Figure 2: Highly Simplified Block Diagram of the Lapis Resistor Measurement Approach.

Note how the resistive sensor (RS1 in Figure 1) and a conventional resistor (RT1 in Figure 1) are both connected to a capacitor (CS1 in Figure 1). As there are at least four measurement modes supported, I will simplify this discussion by describing only one measurement approach. This approach can be described as follows:

  • Set a time interval over which to make the sensor measurement.
  • Disable the output for the conventional resistor and charge the capacitor through the sensor. When charged to a given level, cease charging the capacitor and increment a counter.
  • Discharge the capacitor very quickly (through IN1 in Figure 1). We will assume the discharge is infinitely fast compared to the charge.
  • Repeat this process multiple times until you reach the end of your test time. Call the count value NSensor.
  • Repeat the process performed with the resistive sensor on the conventional resistor RT1. Count the number of charge cycles you performed during the test time interval and call the count value NResistor

We can do a little math once we have the two charge counts (NSensor and NResistor). Figure 3 shows how we can compute the resistance of the sensor.

Figure 2: Derivation of Sensor Resistance Equation.

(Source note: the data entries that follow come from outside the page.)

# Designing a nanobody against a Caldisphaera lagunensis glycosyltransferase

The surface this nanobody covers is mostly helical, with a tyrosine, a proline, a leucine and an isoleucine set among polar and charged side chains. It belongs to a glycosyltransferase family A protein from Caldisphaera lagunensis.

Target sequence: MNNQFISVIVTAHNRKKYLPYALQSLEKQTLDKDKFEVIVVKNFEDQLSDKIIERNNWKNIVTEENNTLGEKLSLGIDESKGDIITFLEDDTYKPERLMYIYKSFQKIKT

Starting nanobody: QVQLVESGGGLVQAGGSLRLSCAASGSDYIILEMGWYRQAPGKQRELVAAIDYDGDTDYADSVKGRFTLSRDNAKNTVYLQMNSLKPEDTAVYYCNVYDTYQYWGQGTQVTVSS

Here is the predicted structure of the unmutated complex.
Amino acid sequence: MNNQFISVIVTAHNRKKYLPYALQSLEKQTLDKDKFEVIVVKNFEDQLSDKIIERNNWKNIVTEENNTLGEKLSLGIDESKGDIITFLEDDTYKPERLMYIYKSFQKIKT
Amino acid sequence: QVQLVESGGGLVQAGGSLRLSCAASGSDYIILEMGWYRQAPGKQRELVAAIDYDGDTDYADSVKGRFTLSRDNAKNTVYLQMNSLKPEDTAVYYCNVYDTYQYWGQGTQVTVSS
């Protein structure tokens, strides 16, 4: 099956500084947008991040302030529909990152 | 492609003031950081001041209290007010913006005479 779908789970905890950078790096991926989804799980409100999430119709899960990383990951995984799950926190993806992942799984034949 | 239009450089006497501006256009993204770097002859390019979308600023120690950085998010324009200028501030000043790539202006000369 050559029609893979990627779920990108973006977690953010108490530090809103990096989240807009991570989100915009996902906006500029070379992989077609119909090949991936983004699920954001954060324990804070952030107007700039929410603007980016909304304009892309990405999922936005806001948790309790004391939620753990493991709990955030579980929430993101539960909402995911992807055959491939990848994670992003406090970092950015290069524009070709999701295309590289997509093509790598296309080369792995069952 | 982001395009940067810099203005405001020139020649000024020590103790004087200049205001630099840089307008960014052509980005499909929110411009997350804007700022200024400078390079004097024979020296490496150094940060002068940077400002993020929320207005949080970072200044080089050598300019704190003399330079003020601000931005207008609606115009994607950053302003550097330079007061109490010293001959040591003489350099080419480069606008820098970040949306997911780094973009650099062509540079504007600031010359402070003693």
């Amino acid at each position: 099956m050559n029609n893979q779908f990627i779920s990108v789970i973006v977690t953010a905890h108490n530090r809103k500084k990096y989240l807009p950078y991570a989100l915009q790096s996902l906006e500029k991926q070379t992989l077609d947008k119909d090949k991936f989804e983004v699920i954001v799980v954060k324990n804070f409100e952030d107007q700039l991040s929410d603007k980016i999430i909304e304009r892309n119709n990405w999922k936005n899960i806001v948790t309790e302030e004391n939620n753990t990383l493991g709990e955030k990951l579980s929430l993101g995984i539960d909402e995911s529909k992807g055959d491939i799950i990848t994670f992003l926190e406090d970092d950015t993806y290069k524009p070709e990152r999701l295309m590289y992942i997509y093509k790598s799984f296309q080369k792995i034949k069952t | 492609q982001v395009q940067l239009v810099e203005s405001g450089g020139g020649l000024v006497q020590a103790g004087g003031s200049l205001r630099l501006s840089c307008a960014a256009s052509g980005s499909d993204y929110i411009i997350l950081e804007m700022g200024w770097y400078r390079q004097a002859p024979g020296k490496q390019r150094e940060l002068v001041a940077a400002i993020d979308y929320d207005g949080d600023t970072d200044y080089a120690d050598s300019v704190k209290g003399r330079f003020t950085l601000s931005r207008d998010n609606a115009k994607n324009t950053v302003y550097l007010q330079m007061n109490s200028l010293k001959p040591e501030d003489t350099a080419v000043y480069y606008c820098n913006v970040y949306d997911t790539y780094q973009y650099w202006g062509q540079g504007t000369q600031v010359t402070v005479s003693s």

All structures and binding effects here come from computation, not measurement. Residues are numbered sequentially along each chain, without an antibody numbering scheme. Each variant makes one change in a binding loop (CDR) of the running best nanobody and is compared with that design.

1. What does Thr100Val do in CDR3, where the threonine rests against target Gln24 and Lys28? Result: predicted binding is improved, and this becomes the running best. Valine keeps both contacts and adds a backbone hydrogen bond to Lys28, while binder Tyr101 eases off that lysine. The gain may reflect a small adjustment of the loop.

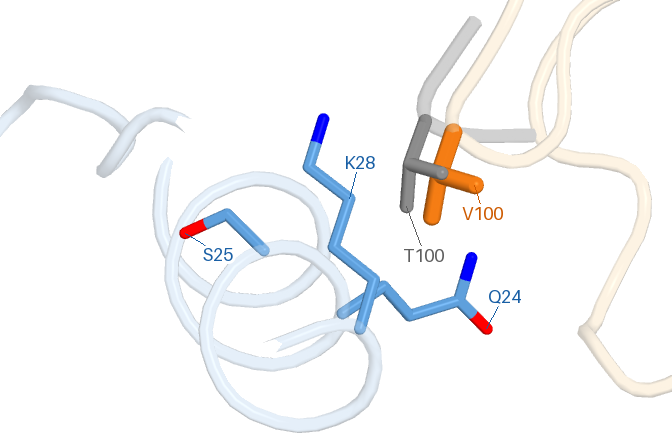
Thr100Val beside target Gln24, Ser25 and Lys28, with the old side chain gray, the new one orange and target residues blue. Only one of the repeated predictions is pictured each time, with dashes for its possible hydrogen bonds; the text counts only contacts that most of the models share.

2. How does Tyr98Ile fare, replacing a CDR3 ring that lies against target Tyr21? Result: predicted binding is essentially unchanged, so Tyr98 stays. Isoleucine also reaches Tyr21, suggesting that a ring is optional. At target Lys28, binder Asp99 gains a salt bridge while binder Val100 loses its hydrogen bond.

Figure 3: Derivation of Sensor Resistance Equation.

I usually avoid frequency-based approaches that use capacitors because capacitance varies with temperature. In general, this variation is unpredictable and adds error to my temperature measurement. However, taking ratios of the count values eliminates the dependence on the actual capacitance value. As far as the resistance-to-sensor parameter conversion, we can use a lookup table to translate the sensor resistance into what the sensor is reading (e.g. temperature, pressure, stress, etc).

Conclusion

I really like simple ways of reading and processing sensor data. This is a pretty good approach.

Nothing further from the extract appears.